Любовь Стрельникова: То самое присутствие в интернете и соцсетях задает темп. Быстрая смена новостей, непрерывное обновление постов дает ощущение, что время стремительно несется. В данном случае интернет – это ведь инструмент, который эту иллюзию и формирует. А на самом деле, если проанализировать то, о чем говорит Генрих, мы видим процесс инфантилизации.

Главная опасность – мы абсолютизируем инструмент, который дается нам в руки. В свое время нам было дано радио, а счастья как не было, так и нет. Тогда заговорили об уроках по радио, в школах устанавливали соответствующие устройства, начался бум. Затем появляется телевидение. Все, видеоуроки! В школах устанавливаются телевизоры, на телевидении начинаются образовательные программы, проходит какое-то время – где телевидение в школе? Где радио? Сейчас у нас новый инструмент – учителей заставляют повсеместно использовать цифровые технологии на уроках. Большая ошибка! Я надеюсь, что эта история логичным образом сойдет на разумный уровень. Образование – это ведь институт передачи знания, накопленного предыдущими поколениями. Весьма консервативный институт, предполагающий две стороны – учитель и ученик. Взаимодействие между ними – это не просто передача знания, это передача жизненного опыта, системы ценностей, да и просто манеры поведения. Я открыл интернет – я получил знания? Да ничего ты не получил, прочитал и забыл.

— Вы говорите о важности обратной связи, верификации сведений?

Любовь Стрельникова: Это и умение использовать знания, и дискуссия, и наблюдение за учителем: как он реагирует, как формулирует мысли. Учишься, просто глядя на него, как он себя ведет в сообществе, как он с тобой взаимодействует, это важнейший навык биологической коммуникации. В школу за этим ходят.

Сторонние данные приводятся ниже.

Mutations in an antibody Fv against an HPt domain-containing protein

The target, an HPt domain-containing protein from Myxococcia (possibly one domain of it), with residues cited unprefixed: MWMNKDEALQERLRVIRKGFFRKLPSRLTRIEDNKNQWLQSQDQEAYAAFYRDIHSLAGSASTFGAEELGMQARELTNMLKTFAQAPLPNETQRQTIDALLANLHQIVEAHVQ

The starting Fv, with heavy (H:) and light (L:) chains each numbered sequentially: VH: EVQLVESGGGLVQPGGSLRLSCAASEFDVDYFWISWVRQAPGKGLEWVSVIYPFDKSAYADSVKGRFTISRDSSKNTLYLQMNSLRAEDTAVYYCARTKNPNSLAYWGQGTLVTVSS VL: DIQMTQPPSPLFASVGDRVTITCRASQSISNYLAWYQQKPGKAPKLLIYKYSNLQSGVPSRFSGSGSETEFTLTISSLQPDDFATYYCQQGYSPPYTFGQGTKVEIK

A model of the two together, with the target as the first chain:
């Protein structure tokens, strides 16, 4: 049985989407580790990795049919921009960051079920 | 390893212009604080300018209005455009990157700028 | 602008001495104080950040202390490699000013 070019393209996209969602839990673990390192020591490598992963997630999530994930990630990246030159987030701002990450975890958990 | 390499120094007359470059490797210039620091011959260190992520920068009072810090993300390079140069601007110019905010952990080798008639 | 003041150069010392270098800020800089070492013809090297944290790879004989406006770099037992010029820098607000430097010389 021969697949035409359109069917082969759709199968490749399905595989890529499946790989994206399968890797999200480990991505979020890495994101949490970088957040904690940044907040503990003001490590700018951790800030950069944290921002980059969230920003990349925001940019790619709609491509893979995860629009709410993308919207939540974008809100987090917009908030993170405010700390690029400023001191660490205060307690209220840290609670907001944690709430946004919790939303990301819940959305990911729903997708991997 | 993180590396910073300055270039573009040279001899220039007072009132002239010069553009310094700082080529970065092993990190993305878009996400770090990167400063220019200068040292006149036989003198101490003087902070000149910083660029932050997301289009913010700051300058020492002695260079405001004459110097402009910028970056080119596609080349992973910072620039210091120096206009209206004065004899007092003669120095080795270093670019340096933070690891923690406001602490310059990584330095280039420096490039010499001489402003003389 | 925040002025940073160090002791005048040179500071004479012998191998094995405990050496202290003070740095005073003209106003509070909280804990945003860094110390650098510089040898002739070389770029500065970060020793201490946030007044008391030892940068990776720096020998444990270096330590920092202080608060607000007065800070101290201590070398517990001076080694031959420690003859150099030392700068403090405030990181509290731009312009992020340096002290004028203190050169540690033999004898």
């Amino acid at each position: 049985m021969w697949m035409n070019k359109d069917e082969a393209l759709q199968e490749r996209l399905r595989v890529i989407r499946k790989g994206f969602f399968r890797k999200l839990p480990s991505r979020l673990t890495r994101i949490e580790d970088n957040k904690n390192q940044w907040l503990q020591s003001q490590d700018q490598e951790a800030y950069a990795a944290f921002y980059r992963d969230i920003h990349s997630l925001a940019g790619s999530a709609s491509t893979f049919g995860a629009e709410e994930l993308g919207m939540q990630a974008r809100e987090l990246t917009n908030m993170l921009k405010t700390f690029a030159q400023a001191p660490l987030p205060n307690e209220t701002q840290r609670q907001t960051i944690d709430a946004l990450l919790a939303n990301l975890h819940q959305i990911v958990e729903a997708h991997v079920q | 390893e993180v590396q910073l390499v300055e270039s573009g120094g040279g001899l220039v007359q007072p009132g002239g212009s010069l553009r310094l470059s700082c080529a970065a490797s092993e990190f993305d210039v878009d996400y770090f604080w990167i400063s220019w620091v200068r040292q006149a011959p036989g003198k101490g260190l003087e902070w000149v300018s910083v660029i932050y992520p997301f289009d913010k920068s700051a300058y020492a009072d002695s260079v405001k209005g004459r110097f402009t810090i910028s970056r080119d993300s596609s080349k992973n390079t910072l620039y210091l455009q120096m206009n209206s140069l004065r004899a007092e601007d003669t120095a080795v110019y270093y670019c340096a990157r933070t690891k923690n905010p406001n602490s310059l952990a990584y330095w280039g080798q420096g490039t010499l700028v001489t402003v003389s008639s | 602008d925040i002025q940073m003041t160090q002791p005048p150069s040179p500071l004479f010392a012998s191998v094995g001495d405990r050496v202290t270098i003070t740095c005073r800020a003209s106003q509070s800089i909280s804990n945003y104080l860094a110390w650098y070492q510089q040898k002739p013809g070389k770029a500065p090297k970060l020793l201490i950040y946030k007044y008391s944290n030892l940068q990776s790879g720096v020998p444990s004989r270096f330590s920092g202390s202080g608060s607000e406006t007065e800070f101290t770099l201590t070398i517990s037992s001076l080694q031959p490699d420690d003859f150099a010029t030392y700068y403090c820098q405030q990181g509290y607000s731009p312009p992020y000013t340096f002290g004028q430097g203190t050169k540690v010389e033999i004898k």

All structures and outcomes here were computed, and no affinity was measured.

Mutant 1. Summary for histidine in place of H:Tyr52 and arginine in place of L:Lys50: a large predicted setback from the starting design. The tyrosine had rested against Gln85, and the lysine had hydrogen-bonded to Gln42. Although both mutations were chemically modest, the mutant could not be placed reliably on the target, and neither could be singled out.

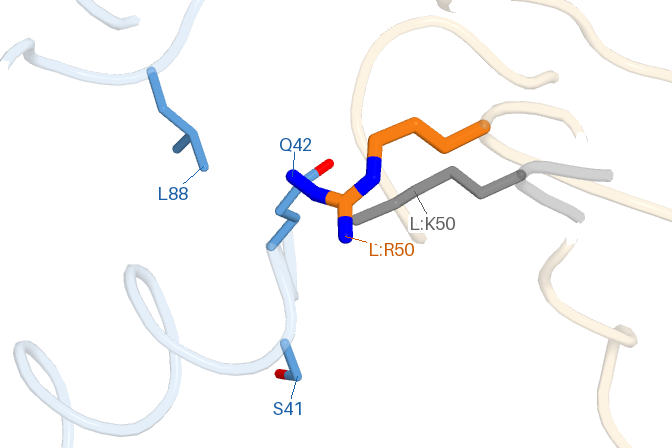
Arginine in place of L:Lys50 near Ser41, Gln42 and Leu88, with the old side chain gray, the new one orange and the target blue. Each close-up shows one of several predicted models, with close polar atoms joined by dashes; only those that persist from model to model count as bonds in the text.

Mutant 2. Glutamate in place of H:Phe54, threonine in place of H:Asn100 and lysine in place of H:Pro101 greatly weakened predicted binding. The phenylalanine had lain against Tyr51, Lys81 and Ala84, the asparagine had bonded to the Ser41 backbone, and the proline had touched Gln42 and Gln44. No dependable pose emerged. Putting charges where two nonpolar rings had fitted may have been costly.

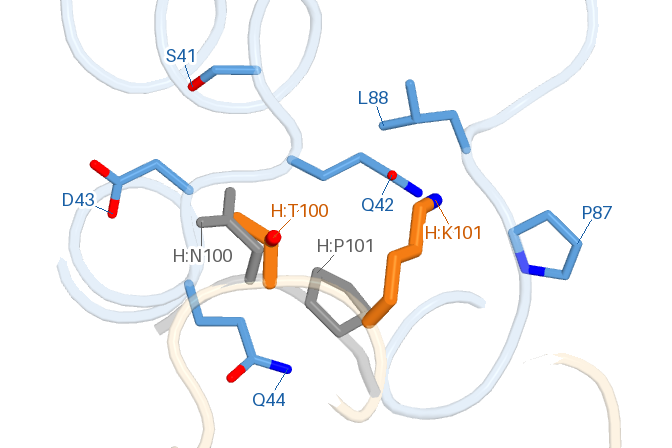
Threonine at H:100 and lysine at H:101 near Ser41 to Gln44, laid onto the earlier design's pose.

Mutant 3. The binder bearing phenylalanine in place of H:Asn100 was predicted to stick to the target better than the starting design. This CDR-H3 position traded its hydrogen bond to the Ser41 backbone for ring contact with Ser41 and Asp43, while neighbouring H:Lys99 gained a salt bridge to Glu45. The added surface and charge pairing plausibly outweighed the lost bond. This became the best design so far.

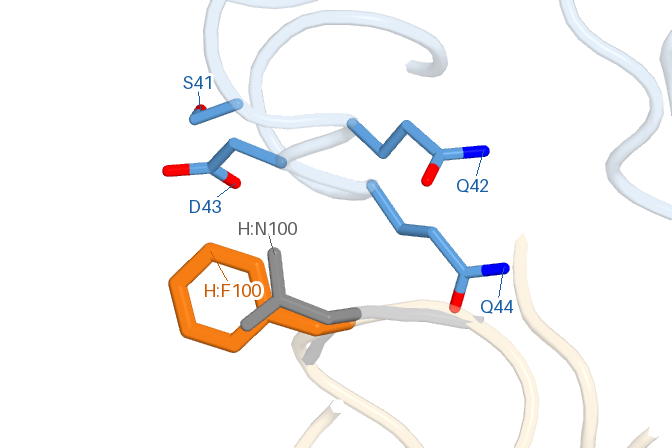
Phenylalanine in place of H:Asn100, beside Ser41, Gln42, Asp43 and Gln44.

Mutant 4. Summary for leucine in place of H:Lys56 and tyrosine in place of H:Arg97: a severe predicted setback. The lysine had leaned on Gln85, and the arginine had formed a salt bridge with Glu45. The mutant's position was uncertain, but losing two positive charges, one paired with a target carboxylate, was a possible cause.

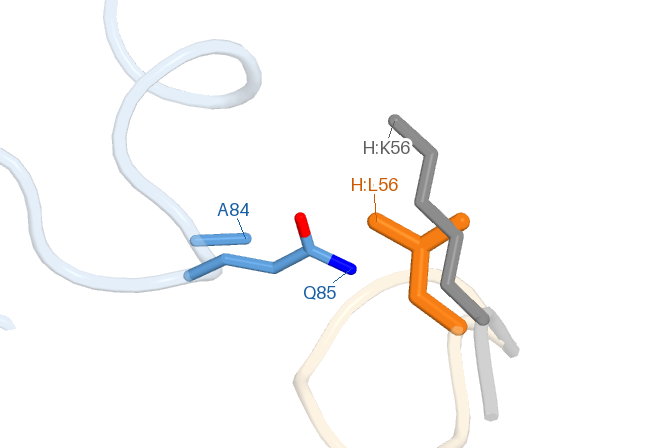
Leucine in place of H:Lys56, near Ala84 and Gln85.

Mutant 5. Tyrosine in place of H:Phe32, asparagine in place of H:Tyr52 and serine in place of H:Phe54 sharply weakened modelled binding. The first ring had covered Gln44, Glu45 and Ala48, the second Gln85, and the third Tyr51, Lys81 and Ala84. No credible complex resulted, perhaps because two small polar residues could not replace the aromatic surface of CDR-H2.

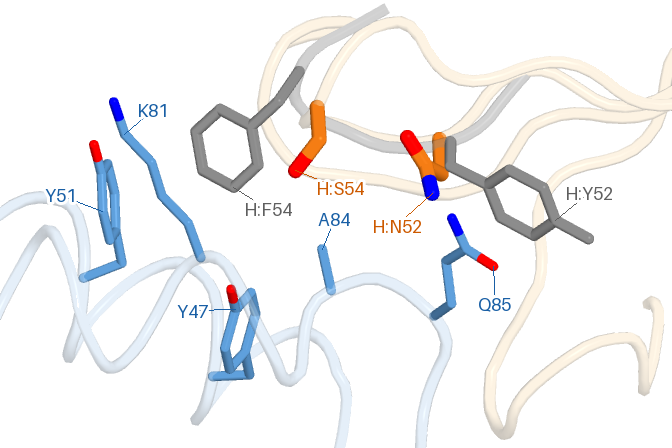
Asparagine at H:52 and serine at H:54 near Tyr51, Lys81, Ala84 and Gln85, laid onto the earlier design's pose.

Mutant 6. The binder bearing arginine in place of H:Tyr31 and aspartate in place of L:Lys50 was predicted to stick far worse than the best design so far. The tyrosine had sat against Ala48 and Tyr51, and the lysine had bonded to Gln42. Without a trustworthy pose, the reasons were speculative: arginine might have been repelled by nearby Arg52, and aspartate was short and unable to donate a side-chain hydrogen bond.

В Европе элитарные школы (где родители платят большие деньги, чтобы определить туда детей) – это места, свободные от гаджетов, куда идешь с тетрадкой, ручкой и книгой. Остальное у тебя будет потом. В школе бессмысленно устраивать соревнование со средой, в которой дети живут. Более того, есть задача оторвать их хоть на какое-то время от смартфонов и ноутбуков. Если приходишь в школу – формулируй свои мысли. Не вычитывай ответ, а выходи и рассуждай, и посмотрим, можешь ли ты логически мыслить, выстроить систему аргументации, доказать, убедить – вот что такое образование. Это иллюзия, будто образование можно взять в интернете, таких единицы. Среди них есть люди, которые не могут ходить в школу по физическим причинам – не могут передвигаться или плохо ходят, видят, слышат, и у них такая тяга к знаниям, такая мотивация и жизненная сила, что они их берут. На занятиях в «Репном» мы говорили о Циолковском, который не мог ходить в традиционную гимназию и был вынужден сам получать образование (после того как переболел краснухой, он очень плохо слышал). Он ходил в Румянцевскую библиотеку, читал книги. Его приметил директор библиотеки Николай Федоров, известный философ, автор русского космизма. И у Циолковского появился учитель. Федоров не только говорил ему, какие книги читать, но он тратил время на то, чтобы с ним разговаривать и обсуждать, а потом вовлек его в свой круг, где были и Толстой, и Вернадский, и Чижевский, которые как раз и разрабатывали философию русского космизма, эту идею, которая должна была объединить человечество – и это главный вклад отечественной философии в мировую. Не будь Федорова, не было бы Циолковского. А цифровые технологии – это всего лишь инструмент. Бессмысленно давать задание ученику написать реферат, потому что он откроет интернет, скачает его оттуда и даже не прочитает.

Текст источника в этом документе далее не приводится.